Pragmatically speaking, few can blame India for not curtailing ties with a country which supplies 10% of its crude imports. The Iranian situation coupled with the geopolitical influence of other events in Nigeria and Sudan alongside a Greek rescue and the Chinese Central bank’s cut of the required reserve ratio of its domestic banks (on Saturday to ease borrowing) have all come together to introduce bullish trends.

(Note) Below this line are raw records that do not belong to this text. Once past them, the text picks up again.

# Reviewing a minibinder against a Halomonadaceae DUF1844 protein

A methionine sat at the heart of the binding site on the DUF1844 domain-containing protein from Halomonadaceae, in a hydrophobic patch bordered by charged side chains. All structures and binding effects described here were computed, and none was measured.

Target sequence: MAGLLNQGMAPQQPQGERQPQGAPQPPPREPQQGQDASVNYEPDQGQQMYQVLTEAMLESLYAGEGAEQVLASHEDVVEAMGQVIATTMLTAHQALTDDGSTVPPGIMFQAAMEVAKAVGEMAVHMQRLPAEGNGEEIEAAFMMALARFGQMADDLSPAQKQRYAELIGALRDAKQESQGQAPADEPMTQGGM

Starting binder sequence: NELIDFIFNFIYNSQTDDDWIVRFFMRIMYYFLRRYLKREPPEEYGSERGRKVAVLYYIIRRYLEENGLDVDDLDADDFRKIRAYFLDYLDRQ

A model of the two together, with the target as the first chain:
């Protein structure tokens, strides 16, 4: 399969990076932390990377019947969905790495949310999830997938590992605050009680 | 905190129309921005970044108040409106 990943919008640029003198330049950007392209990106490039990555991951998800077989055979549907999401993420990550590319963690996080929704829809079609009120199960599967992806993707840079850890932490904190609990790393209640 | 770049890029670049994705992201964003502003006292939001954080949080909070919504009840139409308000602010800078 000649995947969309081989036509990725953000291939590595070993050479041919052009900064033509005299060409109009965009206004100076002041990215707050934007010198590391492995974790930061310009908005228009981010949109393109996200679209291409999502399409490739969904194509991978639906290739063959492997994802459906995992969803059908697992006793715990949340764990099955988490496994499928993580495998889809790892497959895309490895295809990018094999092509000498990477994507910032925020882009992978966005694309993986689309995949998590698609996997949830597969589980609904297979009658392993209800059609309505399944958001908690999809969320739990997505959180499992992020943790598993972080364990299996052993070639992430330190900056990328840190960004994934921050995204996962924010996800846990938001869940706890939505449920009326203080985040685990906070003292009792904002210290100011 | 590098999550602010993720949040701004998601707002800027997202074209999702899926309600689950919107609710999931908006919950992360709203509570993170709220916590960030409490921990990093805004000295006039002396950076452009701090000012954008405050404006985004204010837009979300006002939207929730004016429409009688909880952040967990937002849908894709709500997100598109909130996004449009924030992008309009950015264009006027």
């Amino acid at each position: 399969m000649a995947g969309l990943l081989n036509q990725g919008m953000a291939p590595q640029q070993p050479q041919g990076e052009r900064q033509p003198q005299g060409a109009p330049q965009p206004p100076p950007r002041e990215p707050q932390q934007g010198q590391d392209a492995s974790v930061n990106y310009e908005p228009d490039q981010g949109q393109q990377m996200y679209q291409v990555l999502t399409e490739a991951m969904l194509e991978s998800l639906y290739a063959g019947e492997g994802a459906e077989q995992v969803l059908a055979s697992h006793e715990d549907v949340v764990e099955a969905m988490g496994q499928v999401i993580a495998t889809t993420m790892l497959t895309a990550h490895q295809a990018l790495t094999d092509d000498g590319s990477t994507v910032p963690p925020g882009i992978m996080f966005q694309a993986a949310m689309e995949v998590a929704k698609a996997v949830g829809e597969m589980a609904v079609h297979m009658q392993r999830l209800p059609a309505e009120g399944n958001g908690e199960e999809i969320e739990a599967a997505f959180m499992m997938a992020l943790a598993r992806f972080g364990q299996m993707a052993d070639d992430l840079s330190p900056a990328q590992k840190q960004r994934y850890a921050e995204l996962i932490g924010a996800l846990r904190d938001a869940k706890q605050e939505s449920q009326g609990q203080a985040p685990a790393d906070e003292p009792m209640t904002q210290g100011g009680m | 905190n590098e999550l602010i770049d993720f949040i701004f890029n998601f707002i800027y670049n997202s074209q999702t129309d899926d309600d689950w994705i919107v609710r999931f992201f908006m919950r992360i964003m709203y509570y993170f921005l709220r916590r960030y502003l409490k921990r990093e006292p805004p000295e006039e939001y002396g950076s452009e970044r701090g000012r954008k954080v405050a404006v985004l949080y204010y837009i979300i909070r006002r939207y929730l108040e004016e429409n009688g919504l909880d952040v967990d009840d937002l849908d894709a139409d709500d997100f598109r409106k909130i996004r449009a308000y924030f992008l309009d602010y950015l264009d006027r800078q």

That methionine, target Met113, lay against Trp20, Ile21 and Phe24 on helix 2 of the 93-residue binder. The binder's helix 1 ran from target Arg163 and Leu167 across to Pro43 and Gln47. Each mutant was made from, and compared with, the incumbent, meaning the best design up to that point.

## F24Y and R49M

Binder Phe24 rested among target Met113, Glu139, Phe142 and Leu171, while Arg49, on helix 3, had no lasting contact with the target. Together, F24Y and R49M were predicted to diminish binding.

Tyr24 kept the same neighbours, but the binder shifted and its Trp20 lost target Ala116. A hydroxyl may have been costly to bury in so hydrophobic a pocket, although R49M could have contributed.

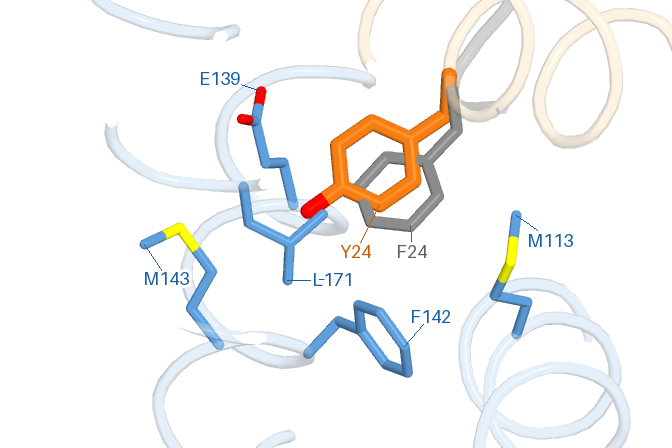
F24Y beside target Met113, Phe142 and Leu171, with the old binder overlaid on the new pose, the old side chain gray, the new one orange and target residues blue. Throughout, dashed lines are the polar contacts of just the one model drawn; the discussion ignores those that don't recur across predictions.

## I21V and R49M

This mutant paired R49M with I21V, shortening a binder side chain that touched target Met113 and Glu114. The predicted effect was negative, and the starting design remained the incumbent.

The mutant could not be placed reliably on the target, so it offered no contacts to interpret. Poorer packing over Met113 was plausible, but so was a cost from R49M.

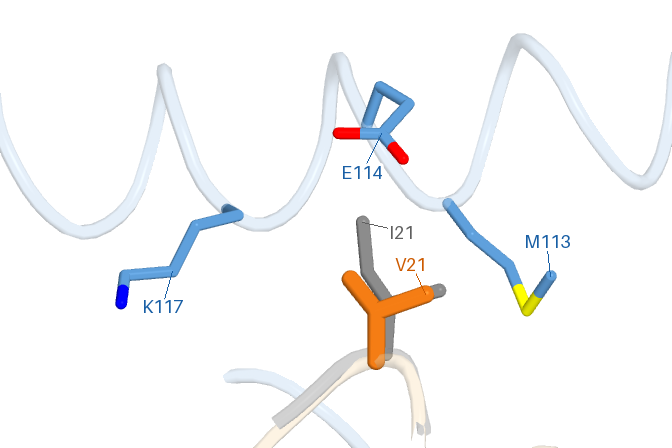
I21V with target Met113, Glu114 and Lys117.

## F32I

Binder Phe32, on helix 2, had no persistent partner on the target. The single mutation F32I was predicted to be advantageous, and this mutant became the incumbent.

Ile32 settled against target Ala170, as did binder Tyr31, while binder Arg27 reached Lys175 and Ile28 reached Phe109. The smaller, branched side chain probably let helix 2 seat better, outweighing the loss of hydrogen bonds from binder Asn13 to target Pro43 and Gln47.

The crude price is currently at an 8-month high; when last checked @13:45GMT on Feb 23rd – the ICE Brent forward month futures contract was at US$124.33 per barrel and WTI was at US$106.33 per barrel. Three City analysts told the Oilholic this morning that the strong upside rally in the oil market is likely to continue for some time yet. Additionally, in a note to clients JP Morgan Chase raised its 2012 price forecast for Brent crude by US$6 to US$118 a barrel and its 2013 forecast by US$4 to US$125 a barrel.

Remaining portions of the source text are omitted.